- Born: November 2002 (age 23) Canada
- Known for: Crypto Fugitive

= Andean Medjedovic =

Canadian fugitive accused of cryptocurrency hacking

Andean Medjedovic is a Canadian accused by United States and European authorities of involvement in alleged cryptocurrency fraud and hacking schemes involving decentralized finance (DeFi) platforms.

== Early life ==
Andean Medjedovic was born in Hamilton, Ontario to Ediz and Sanja Medjedovic, two Bosnian nationals who emigrated to Canada during the Bosnian War. At the age of 14 Medjedovic was the youngest student to graduate from the Hamilton-Wentworth District School Board, and was profiled by the local news. He studied pure mathematics at the University of Waterloo, and completed his bachelor's degree in three years and a master's degree in one year.
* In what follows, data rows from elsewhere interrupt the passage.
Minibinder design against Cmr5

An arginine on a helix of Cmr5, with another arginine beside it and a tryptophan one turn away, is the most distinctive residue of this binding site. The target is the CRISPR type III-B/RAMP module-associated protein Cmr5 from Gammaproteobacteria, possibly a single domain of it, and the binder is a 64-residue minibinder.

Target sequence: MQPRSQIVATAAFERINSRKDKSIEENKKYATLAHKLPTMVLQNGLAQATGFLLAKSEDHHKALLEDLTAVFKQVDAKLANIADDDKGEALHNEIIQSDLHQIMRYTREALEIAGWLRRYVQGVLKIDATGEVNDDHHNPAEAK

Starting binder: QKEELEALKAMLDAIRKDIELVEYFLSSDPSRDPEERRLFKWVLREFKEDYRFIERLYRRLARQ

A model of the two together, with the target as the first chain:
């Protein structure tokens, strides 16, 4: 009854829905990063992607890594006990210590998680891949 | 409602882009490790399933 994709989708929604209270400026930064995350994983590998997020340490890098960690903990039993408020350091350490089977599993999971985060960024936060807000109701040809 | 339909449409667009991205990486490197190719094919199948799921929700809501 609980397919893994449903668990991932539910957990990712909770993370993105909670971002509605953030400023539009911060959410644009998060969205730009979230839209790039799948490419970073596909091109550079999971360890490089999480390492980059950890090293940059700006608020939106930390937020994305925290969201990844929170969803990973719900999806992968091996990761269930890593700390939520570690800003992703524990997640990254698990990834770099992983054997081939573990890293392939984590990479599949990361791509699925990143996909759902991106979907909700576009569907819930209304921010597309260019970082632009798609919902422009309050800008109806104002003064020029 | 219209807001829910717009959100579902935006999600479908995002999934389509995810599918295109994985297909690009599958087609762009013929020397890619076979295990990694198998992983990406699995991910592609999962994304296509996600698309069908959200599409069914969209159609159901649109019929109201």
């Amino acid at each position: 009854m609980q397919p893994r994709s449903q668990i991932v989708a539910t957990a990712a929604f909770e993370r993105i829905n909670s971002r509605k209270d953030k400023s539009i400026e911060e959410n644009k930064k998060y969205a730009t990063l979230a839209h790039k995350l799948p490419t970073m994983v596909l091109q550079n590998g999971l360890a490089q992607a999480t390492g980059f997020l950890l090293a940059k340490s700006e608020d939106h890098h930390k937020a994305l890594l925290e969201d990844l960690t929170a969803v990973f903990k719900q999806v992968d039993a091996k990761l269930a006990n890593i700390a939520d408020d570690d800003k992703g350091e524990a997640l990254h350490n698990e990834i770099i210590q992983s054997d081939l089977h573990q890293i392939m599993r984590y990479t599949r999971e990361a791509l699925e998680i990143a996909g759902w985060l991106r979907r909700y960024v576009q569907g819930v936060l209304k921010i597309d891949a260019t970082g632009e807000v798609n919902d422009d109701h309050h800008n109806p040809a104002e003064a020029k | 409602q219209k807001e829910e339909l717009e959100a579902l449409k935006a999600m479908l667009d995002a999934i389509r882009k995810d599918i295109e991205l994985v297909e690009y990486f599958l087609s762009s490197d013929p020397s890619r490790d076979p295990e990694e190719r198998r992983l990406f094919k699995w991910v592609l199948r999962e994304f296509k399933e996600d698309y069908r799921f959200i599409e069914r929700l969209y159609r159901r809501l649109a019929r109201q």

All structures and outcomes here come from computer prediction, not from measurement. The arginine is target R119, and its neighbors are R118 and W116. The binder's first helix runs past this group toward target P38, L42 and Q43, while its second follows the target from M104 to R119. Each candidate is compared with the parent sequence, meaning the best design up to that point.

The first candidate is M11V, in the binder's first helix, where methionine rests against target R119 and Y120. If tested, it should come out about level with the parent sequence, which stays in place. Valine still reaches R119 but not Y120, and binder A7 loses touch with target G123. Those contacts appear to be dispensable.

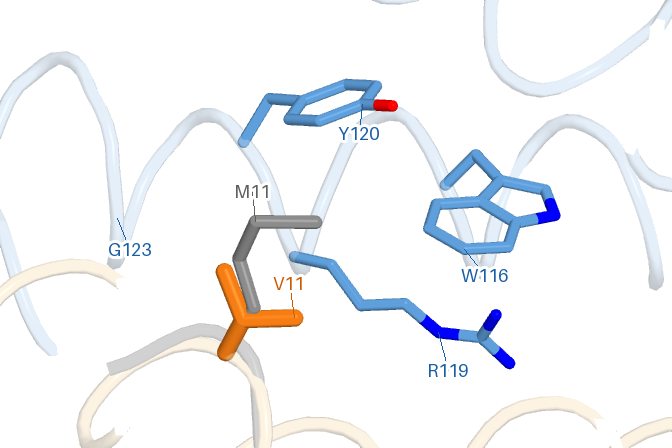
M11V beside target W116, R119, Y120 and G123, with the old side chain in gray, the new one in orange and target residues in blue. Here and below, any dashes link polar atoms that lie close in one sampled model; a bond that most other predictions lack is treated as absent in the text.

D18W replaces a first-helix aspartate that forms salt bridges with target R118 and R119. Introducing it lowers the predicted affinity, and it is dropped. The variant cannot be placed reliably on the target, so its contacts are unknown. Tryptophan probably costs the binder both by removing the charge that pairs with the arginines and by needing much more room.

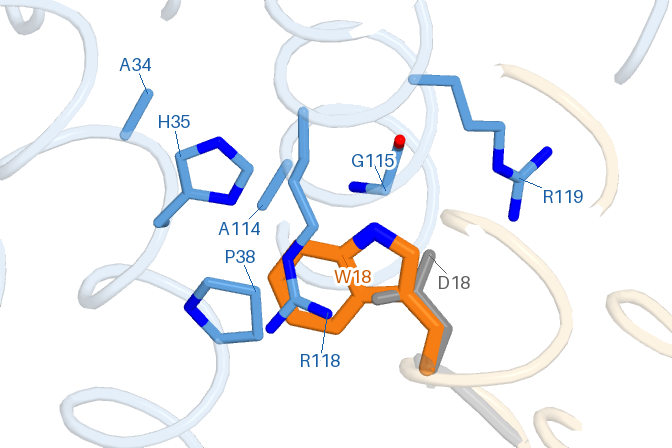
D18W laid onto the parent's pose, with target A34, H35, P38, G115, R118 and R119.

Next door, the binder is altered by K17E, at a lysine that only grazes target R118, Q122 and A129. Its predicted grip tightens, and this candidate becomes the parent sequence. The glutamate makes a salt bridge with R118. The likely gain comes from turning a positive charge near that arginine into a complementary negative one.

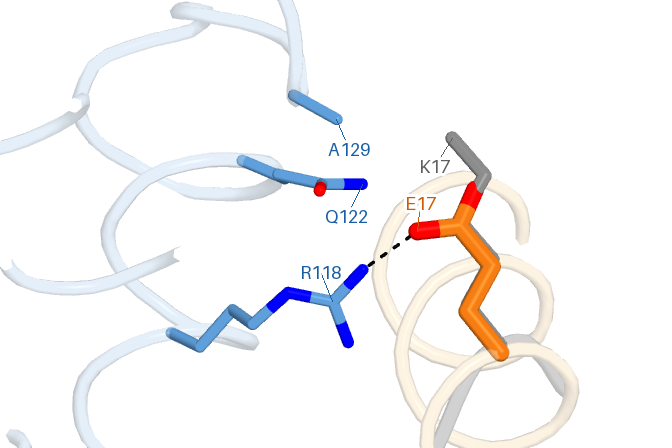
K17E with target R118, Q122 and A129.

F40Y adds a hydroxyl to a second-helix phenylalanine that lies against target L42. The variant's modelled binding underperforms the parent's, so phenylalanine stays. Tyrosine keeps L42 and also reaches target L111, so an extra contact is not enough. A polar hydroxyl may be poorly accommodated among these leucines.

== Alleged Illegal activities ==
Authorities allege that Medjedovic exploited vulnerabilities in decentralized finance platforms, including Indexed Finance and KyberSwap, resulting in approximately US$65 million in losses. The alleged exploits involved manipulating smart contract systems used to determine asset prices and liquidity. One incident involving KyberSwap in 2023 resulted in losses of approximately US$48 million.
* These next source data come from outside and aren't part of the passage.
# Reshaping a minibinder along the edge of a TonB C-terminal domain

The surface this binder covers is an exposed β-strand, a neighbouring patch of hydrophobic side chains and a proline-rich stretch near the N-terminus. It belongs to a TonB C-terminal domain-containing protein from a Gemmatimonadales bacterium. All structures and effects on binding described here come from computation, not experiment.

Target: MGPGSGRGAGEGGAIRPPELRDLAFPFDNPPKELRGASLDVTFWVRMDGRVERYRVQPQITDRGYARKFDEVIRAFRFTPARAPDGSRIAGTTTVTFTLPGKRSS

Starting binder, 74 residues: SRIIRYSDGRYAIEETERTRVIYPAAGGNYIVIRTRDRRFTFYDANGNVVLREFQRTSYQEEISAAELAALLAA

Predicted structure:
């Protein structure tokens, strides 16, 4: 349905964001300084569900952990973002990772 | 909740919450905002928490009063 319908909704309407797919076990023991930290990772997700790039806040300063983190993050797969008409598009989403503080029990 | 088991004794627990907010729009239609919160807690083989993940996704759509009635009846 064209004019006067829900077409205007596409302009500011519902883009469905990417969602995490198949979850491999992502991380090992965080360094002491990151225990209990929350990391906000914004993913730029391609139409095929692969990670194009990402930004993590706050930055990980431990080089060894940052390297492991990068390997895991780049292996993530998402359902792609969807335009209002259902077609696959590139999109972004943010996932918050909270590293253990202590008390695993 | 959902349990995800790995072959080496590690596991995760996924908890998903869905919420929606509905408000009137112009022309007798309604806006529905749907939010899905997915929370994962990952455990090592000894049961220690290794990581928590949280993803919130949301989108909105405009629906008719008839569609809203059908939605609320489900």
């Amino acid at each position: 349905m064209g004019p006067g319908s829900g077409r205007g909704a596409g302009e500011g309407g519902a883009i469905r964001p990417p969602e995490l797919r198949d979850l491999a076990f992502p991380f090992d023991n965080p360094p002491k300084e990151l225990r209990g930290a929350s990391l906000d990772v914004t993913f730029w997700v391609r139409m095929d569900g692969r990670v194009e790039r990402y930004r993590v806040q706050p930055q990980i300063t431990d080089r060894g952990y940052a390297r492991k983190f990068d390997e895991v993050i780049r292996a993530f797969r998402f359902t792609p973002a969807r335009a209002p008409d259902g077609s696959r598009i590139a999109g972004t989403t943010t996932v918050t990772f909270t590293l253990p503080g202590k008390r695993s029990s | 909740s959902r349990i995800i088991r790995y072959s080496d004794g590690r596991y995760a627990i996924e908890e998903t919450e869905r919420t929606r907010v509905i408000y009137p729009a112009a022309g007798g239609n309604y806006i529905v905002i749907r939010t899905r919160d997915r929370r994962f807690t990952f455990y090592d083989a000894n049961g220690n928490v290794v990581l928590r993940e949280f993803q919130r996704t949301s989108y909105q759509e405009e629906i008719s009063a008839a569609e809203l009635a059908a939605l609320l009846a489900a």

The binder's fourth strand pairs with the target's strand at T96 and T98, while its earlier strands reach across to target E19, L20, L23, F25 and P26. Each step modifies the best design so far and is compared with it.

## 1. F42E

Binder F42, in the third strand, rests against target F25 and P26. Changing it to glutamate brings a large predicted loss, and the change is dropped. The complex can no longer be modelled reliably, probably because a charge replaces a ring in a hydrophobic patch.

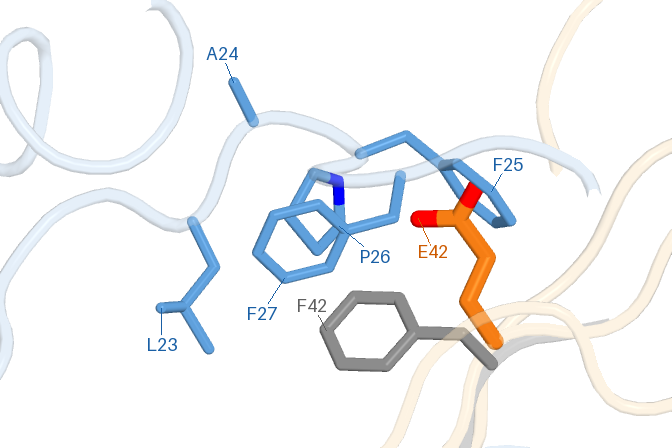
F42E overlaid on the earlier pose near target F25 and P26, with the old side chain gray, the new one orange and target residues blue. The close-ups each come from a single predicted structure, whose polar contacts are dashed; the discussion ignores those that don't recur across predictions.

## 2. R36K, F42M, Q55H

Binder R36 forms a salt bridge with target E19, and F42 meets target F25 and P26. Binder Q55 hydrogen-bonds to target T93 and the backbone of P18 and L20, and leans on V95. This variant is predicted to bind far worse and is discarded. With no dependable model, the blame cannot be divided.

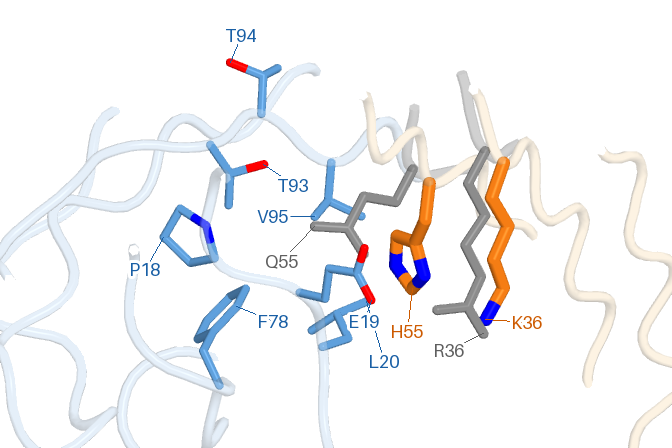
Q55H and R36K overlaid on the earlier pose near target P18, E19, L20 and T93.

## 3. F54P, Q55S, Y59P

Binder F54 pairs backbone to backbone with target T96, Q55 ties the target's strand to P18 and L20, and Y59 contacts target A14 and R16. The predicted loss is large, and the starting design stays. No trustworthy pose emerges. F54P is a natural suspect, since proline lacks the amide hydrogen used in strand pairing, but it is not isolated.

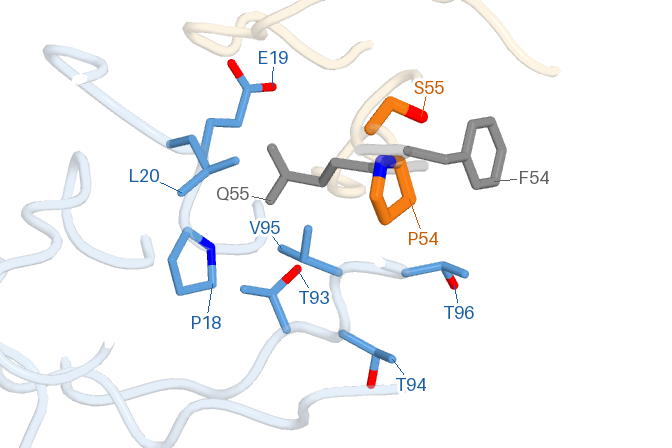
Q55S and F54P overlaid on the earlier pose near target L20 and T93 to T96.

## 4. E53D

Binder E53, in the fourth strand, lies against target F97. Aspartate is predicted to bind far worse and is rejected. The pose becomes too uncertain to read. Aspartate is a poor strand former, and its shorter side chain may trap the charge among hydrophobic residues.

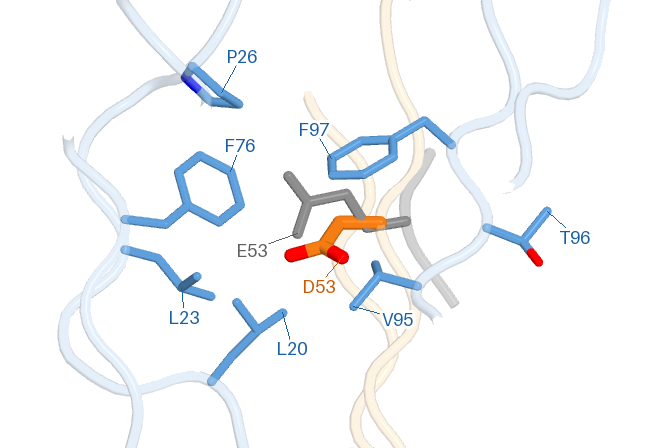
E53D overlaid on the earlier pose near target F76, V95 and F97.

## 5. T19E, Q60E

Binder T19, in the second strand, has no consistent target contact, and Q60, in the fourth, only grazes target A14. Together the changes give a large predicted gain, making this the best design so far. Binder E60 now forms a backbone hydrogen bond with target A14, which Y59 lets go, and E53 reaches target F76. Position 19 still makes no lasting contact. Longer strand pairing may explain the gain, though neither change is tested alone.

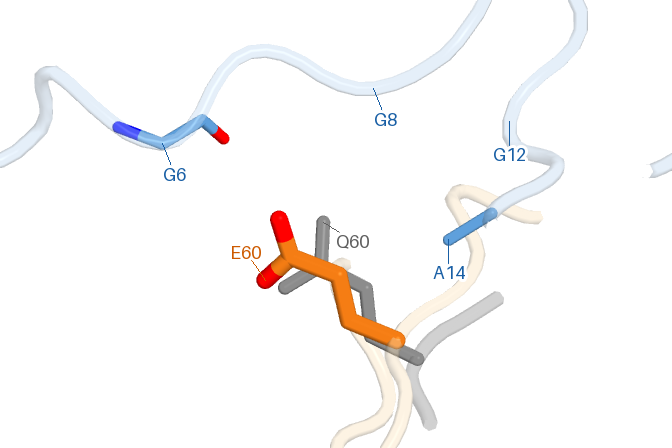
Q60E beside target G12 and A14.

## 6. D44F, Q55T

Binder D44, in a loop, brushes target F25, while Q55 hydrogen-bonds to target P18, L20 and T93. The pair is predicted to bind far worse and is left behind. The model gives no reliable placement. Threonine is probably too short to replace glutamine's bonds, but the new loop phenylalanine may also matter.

Medjedovic failed to attend court appearances and was found in contempt of court.

== International movements ==
Medjedovic has traveled through multiple countries while evading authorities, alleged to be using false identities and passports. He used a false Slovak passport in at least one instance and traveled through jurisdictions including Brazil, the United Arab Emirates, and several European countries. An Interpol Red Notice was issued in connection with the case.

Medjedovic was arrested in Belgrade, Serbia, in 2024. He was held for several months but later released after a court rejected an extradition request. Following his release, his whereabouts became unclear. He is believed to have left Serbia, and his location was unknown as of 2026.
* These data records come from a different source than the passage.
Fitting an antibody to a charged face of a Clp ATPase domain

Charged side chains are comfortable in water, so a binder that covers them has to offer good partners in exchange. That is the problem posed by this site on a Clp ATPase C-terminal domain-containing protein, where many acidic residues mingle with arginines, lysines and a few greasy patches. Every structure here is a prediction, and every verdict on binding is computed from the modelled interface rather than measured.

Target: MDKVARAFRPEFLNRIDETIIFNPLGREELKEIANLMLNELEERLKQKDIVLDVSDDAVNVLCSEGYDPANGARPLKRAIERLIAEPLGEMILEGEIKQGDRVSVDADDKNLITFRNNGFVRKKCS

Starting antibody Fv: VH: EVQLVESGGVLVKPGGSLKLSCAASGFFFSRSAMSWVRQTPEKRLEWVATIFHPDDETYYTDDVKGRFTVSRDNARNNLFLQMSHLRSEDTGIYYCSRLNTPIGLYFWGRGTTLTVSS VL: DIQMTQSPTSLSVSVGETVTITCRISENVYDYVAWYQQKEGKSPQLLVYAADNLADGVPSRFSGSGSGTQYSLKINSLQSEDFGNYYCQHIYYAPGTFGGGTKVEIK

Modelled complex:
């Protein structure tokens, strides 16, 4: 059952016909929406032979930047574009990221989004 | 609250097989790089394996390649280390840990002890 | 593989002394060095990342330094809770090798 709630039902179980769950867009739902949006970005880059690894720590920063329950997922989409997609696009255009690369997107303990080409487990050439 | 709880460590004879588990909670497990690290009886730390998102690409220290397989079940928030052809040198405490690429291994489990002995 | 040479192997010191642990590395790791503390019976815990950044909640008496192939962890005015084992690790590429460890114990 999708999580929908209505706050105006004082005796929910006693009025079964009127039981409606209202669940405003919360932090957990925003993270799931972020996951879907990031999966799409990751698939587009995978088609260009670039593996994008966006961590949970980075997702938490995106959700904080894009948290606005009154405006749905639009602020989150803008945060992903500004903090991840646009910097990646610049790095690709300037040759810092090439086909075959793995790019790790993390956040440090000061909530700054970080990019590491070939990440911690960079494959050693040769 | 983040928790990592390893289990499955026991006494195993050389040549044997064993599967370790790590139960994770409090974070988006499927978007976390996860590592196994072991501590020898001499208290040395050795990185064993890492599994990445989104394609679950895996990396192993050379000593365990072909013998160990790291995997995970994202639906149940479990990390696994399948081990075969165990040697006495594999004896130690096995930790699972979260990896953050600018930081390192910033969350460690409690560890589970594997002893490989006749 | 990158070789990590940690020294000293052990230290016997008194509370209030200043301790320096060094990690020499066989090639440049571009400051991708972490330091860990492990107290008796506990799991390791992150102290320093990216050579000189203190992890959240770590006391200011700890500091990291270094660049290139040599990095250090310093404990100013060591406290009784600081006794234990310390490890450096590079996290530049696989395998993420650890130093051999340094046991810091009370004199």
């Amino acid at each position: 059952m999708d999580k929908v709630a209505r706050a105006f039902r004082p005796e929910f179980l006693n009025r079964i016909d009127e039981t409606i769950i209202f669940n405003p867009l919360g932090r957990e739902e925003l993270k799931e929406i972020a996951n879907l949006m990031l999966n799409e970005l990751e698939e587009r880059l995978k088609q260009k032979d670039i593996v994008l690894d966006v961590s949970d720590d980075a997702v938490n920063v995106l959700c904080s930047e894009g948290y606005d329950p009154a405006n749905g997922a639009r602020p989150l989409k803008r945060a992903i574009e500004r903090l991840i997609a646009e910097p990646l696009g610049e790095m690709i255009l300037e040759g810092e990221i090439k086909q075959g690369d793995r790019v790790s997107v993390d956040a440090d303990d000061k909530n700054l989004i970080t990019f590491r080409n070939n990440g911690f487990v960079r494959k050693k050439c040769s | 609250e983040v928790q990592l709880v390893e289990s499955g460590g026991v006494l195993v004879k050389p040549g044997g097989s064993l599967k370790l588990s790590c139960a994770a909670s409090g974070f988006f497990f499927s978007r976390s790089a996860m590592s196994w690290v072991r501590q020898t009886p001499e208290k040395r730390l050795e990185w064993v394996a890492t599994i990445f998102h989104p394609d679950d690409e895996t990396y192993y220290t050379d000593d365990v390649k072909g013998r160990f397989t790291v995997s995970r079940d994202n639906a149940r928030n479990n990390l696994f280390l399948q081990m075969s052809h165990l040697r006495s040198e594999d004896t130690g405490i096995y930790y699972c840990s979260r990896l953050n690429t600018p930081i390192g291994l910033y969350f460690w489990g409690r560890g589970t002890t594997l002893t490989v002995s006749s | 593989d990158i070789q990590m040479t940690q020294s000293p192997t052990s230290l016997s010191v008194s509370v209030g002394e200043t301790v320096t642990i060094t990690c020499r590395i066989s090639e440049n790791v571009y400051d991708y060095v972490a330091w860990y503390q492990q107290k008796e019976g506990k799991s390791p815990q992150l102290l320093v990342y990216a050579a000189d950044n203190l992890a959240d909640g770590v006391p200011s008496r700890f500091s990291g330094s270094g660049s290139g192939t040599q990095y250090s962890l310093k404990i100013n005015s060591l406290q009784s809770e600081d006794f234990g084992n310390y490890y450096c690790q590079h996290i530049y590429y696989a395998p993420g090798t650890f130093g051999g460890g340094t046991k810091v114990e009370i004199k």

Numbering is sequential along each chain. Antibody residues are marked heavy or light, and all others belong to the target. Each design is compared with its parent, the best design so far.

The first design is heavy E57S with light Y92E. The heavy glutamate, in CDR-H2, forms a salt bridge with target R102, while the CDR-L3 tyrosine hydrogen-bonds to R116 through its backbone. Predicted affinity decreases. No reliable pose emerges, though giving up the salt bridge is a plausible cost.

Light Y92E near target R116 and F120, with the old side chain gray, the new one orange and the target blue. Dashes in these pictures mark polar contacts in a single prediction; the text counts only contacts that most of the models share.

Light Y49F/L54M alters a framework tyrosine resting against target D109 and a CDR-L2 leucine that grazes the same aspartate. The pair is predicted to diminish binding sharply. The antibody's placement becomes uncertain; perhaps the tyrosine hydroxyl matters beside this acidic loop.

As of 2026, Medjedovic remains at large and is wanted by authorities in the United States and Europe.

== Attempt at Pardon ==
In March 2026, Medjedovic hired lobbying firm JM Burkman & Associates to campaign for a pardon via the firm’s contacts in the Trump administration.

== "Code is law" argument ==
For his defense, Medjedovic argued that programmed code is the law. He argues if the code includes a vulnerability, which can be exploited, for example, to take possession of another person's crypto, the existence of that vulnerability makes lawful any action which can be achieved through its manipulation. Medjedovic's civil case is potentially the first Canadian test of the argument.

== Media coverage ==
Medjedovic is a subject of the 2025 documentary Code Is Law, directed by James Craig and Louis Giles.